- Provided data -
..........

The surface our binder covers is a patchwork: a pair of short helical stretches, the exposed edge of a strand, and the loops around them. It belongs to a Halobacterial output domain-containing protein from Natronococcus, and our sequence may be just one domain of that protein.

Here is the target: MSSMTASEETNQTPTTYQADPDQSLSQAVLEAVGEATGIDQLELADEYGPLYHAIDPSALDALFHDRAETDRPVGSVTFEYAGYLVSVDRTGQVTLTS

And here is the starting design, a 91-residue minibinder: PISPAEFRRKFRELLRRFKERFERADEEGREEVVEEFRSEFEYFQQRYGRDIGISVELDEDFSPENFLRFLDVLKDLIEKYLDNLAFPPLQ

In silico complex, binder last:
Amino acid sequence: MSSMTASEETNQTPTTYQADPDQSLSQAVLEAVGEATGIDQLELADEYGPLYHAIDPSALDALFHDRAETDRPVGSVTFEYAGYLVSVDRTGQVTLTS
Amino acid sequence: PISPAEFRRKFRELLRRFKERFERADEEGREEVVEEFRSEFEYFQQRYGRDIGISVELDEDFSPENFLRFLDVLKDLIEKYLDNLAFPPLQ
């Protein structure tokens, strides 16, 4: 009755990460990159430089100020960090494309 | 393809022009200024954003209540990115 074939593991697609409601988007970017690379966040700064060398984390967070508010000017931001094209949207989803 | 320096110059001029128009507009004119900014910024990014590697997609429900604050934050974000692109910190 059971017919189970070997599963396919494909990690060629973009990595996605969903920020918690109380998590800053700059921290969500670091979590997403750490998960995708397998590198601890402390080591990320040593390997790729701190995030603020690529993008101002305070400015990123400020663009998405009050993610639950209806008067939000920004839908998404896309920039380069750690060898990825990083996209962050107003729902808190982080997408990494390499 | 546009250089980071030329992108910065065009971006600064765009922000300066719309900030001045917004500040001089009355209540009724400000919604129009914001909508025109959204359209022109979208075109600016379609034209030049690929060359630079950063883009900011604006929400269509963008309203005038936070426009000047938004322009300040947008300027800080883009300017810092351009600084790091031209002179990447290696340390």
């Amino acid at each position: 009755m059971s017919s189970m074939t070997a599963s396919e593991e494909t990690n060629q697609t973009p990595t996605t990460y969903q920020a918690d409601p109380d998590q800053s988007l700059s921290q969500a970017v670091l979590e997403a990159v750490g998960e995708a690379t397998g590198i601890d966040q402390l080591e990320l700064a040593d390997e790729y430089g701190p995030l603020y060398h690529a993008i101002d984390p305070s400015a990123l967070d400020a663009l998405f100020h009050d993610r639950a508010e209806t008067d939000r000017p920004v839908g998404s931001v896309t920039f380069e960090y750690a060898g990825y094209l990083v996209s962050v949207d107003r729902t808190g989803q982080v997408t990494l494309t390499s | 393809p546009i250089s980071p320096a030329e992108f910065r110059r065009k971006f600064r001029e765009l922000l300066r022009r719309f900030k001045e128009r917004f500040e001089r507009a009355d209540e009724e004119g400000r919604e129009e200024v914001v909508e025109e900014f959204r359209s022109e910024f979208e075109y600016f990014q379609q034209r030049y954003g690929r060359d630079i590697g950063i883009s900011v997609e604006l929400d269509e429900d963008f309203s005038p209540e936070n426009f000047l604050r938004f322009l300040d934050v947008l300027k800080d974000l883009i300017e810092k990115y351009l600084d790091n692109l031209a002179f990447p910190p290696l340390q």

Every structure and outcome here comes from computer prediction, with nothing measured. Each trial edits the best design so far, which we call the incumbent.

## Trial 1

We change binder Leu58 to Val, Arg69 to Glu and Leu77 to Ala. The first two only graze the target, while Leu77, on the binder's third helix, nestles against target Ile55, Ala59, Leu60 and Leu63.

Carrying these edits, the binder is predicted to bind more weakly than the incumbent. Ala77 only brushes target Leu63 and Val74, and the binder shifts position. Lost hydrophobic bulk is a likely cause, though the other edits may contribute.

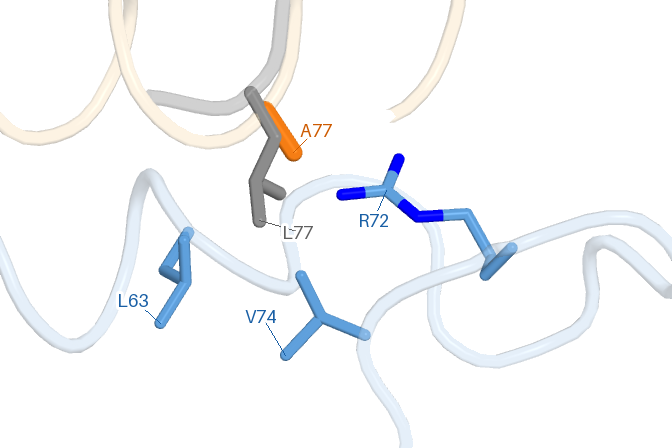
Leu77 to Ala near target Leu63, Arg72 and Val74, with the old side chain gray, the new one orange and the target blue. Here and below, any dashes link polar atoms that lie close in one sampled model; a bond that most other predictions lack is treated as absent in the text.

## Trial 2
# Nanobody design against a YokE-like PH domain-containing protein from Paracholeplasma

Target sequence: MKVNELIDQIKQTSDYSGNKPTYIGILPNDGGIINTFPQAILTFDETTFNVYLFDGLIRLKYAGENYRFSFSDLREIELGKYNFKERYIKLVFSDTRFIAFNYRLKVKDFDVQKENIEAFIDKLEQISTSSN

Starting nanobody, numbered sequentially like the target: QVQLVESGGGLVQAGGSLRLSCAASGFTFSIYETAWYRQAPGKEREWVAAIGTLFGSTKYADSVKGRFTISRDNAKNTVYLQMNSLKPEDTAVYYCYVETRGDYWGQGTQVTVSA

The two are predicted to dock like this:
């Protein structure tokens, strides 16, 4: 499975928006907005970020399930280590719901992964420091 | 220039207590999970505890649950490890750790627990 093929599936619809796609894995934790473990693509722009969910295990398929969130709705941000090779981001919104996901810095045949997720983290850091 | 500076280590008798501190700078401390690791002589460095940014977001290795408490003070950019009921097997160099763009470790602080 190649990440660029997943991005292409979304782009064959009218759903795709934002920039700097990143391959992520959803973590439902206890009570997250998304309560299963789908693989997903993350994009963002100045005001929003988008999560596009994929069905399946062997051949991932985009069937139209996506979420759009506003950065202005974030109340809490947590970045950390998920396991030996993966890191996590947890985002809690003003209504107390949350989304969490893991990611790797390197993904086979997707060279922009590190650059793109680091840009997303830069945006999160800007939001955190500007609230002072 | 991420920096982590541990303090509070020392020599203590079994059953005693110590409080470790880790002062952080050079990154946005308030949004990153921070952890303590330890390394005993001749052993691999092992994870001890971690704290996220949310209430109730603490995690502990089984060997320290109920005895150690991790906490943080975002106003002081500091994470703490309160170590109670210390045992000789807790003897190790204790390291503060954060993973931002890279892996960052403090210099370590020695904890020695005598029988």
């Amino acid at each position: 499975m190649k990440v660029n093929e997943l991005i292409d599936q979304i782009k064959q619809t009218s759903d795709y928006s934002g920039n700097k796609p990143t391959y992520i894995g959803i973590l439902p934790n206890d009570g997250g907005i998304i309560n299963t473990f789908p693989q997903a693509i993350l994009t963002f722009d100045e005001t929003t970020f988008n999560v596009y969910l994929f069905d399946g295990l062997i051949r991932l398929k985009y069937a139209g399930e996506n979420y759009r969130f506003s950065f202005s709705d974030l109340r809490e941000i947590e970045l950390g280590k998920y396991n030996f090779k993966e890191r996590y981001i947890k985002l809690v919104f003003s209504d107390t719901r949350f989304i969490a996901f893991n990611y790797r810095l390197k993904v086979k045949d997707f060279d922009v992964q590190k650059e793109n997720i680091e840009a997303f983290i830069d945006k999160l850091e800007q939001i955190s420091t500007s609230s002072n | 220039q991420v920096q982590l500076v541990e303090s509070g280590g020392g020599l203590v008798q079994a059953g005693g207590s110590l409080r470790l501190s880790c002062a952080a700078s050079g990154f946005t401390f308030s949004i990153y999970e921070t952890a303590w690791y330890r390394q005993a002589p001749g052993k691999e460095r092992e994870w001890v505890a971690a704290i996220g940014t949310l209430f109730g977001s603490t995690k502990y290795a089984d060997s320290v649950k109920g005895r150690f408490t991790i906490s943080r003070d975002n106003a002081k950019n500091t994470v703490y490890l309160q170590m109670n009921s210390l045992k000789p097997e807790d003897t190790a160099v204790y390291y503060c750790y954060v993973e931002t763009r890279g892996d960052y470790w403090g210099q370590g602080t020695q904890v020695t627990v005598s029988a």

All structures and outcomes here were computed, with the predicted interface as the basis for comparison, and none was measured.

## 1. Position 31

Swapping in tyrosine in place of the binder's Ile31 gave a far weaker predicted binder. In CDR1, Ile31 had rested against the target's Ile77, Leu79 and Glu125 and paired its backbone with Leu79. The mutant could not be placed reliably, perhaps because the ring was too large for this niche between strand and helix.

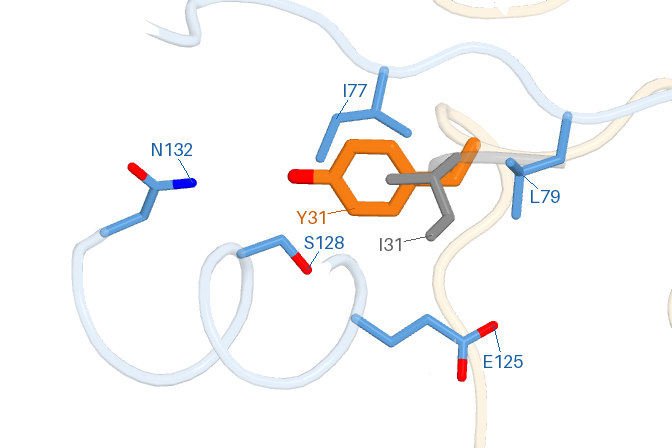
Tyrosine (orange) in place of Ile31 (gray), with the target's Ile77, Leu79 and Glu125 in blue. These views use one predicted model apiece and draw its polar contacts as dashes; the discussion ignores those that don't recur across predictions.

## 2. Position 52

..........

- Task statement -
Search the preceding listing for "predicted", then copy every line that holds it.

- Result of this task -
Carrying these edits, the binder is predicted to bind more weakly than the incumbent. Ala77 only brushes target Leu63 and Val74, and the binder shifts position. Lost hydrophobic bulk is a likely cause, though the other edits may contribute.
The two are predicted to dock like this:
All structures and outcomes here were computed, with the predicted interface as the basis for comparison, and none was measured.
Swapping in tyrosine in place of the binder's Ile31 gave a far weaker predicted binder. In CDR1, Ile31 had rested against the target's Ile77, Leu79 and Glu125 and paired its backbone with Leu79. The mutant could not be placed reliably, perhaps because the ring was too large for this niche between strand and helix.
Tyrosine (orange) in place of Ile31 (gray), with the target's Ile77, Leu79 and Glu125 in blue. These views use one predicted model apiece and draw its polar contacts as dashes; the discussion ignores those that don't recur across predictions.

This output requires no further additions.